Inoltre, misurare il volume del tumore. L'analisi di correlazione mostra che il tasso di successo della costruzione del modello ATC PDX non dipendeva dall'età, dal sesso, dal diametro del tumore, dal grado tumorale e dalla differenziazione. Il tasso di prelievo del tumore nella costruzione del modello HNSCC PDX ha dimostrato che il grado di differenziazione era associato al tasso di successo del modello, mentre gli altri parametri non influenzavano il tasso di prelievo del tumore.
Le curve di crescita tumorale per ciascun modello PDX hanno illustrato che i campioni ATC sono stati stabilmente passati alla generazione P3, mentre due casi di campioni HNSCC non sono riusciti a formare tumori dopo essere passati alla generazione P1. Il tasso di crescita tumorale della generazione P0 per la maggior parte dei modelli PDX è stato relativamente più lento rispetto ai passaggi successivi, probabilmente a causa dell'adattamento del microambiente murino.
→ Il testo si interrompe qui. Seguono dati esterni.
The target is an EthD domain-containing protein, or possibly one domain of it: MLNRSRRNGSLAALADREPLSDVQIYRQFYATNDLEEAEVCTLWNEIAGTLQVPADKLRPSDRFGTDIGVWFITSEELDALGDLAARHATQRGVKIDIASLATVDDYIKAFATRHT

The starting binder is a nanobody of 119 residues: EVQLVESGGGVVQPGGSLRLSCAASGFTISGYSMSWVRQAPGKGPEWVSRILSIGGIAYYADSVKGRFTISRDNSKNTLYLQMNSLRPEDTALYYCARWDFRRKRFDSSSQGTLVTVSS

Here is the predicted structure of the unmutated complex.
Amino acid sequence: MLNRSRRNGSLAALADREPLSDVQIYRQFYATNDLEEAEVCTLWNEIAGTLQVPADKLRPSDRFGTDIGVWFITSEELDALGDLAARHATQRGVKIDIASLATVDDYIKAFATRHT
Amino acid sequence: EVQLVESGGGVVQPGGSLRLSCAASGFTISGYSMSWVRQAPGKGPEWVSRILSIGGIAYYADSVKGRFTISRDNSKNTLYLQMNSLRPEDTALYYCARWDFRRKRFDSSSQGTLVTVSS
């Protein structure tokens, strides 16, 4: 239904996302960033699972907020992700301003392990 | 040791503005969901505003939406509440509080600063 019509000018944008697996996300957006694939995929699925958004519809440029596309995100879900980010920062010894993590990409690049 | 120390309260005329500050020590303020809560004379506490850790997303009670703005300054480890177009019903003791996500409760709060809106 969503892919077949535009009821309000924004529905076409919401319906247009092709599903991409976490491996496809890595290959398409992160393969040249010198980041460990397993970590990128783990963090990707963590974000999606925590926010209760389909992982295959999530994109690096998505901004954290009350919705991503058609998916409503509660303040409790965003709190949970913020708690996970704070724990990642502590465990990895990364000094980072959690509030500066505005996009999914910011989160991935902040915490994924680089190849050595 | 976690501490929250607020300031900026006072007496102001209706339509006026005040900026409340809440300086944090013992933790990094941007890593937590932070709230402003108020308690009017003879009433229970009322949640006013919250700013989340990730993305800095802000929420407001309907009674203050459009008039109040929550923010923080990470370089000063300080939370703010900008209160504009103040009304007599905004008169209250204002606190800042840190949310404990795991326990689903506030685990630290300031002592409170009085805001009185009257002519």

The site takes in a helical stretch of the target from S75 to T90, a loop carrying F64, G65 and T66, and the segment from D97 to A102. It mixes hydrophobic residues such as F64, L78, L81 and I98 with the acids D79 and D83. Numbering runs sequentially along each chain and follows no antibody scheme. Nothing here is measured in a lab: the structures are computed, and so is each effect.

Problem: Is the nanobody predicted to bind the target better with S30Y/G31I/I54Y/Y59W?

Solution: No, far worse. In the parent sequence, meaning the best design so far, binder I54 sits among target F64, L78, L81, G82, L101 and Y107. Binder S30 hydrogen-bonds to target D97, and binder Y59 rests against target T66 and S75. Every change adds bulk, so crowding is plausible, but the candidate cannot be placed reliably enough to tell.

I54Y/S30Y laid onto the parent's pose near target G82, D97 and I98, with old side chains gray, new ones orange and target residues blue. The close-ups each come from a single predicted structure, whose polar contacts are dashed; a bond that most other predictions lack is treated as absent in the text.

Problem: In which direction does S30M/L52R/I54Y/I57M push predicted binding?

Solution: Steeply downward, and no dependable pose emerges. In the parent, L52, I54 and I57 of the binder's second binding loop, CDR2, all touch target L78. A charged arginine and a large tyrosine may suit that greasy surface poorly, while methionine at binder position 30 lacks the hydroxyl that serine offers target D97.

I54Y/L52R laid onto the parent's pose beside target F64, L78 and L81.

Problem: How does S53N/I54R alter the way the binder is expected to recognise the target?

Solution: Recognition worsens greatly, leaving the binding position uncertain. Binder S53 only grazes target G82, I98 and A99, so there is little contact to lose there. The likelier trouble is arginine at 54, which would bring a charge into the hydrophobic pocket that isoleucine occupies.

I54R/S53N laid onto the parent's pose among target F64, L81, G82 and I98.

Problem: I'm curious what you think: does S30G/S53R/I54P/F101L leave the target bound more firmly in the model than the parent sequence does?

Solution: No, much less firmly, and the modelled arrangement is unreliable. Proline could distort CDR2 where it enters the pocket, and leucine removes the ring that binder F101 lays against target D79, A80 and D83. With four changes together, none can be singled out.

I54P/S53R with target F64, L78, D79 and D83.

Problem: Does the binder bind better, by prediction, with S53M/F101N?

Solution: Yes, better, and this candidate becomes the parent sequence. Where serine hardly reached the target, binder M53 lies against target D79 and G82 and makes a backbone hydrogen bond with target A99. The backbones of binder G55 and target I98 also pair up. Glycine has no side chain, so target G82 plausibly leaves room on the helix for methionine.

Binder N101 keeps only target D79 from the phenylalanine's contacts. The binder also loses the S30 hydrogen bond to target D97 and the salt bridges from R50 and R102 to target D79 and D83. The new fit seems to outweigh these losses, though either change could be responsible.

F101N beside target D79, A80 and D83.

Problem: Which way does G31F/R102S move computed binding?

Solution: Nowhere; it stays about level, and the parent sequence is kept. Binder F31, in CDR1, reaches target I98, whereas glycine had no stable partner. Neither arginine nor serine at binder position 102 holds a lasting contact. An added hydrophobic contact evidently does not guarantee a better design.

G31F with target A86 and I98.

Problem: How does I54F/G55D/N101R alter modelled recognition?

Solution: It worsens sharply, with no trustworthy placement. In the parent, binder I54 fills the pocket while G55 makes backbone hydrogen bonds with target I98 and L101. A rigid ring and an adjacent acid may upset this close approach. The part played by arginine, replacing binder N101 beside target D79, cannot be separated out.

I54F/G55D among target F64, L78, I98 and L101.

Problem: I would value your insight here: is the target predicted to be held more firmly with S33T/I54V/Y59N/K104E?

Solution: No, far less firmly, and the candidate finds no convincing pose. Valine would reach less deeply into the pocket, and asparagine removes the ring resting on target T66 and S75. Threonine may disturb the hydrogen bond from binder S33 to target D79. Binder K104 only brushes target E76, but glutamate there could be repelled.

L'esame istopatologico ha dimostrato che i tumori PDX mantengono le caratteristiche morfologiche dei tumori primitivi.
Il trattamento con lenvatinib ha inibito significativamente la crescita tumorale e ha mostrato un peso tumorale inferiore nel modello ATC PDX rispetto al gruppo di controllo. Inoltre, i topi trattati con lenvatinib non hanno mostrato cambiamenti visibili nel loro peso complessivo. L'eccessivo dosaggio di cisplatino ha provocato una tossicità significativa, come evidenziato dalla perdita di peso e persino dalla morte.
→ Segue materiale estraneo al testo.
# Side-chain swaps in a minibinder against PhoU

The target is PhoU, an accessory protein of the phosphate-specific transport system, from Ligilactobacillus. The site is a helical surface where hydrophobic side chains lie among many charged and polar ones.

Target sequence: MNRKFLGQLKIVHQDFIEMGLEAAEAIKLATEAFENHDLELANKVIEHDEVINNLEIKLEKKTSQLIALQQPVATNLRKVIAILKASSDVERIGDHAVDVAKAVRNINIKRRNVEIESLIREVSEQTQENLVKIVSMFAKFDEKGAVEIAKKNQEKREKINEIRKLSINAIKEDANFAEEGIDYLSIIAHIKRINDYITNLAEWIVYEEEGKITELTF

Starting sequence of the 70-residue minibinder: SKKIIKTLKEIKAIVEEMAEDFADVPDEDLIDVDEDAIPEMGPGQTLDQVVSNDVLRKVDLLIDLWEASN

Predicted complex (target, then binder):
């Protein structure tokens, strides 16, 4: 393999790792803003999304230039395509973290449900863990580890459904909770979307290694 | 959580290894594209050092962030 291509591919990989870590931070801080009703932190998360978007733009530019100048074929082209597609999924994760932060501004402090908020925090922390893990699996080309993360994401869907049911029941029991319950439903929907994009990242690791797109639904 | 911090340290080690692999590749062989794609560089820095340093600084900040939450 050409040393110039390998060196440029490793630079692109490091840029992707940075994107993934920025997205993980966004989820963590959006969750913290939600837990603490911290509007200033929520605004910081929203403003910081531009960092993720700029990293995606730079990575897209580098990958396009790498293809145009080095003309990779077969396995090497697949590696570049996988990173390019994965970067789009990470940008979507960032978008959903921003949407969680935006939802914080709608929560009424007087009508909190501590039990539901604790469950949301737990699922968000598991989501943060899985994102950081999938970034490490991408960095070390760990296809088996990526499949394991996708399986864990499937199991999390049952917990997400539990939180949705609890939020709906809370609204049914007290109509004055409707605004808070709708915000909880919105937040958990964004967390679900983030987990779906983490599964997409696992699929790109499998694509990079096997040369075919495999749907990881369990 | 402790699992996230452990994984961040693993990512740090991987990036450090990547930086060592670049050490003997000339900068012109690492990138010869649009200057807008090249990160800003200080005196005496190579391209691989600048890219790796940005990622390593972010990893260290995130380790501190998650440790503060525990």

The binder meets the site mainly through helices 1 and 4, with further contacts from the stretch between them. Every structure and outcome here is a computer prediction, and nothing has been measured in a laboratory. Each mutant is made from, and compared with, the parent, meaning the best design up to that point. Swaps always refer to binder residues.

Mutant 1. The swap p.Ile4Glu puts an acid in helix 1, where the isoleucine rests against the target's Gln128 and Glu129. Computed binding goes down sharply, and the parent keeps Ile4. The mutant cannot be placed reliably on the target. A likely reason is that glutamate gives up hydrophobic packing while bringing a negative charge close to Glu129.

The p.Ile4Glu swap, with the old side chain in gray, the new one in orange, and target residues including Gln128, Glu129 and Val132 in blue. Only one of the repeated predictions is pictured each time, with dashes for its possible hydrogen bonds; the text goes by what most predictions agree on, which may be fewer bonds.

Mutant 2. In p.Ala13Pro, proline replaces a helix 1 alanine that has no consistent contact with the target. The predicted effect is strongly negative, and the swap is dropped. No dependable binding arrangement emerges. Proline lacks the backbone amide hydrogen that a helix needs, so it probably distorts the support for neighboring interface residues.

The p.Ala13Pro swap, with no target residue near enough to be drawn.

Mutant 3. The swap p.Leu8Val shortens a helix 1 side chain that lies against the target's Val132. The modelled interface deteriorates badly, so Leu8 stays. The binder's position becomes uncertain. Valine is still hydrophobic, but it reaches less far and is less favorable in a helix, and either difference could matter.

I tumori freschi devono essere lavati più volte con soluzione salina normale prima di essere tagliati a pezzi. La miscelazione mediante campioni tumorali sottoposti a biopsia e inocularli causerà probabilmente la formazione di tumori. Questo modello può essere utilizzato per la ricerca sulla biologia tumorale, lo screening farmacologico, la terapia personalizzata.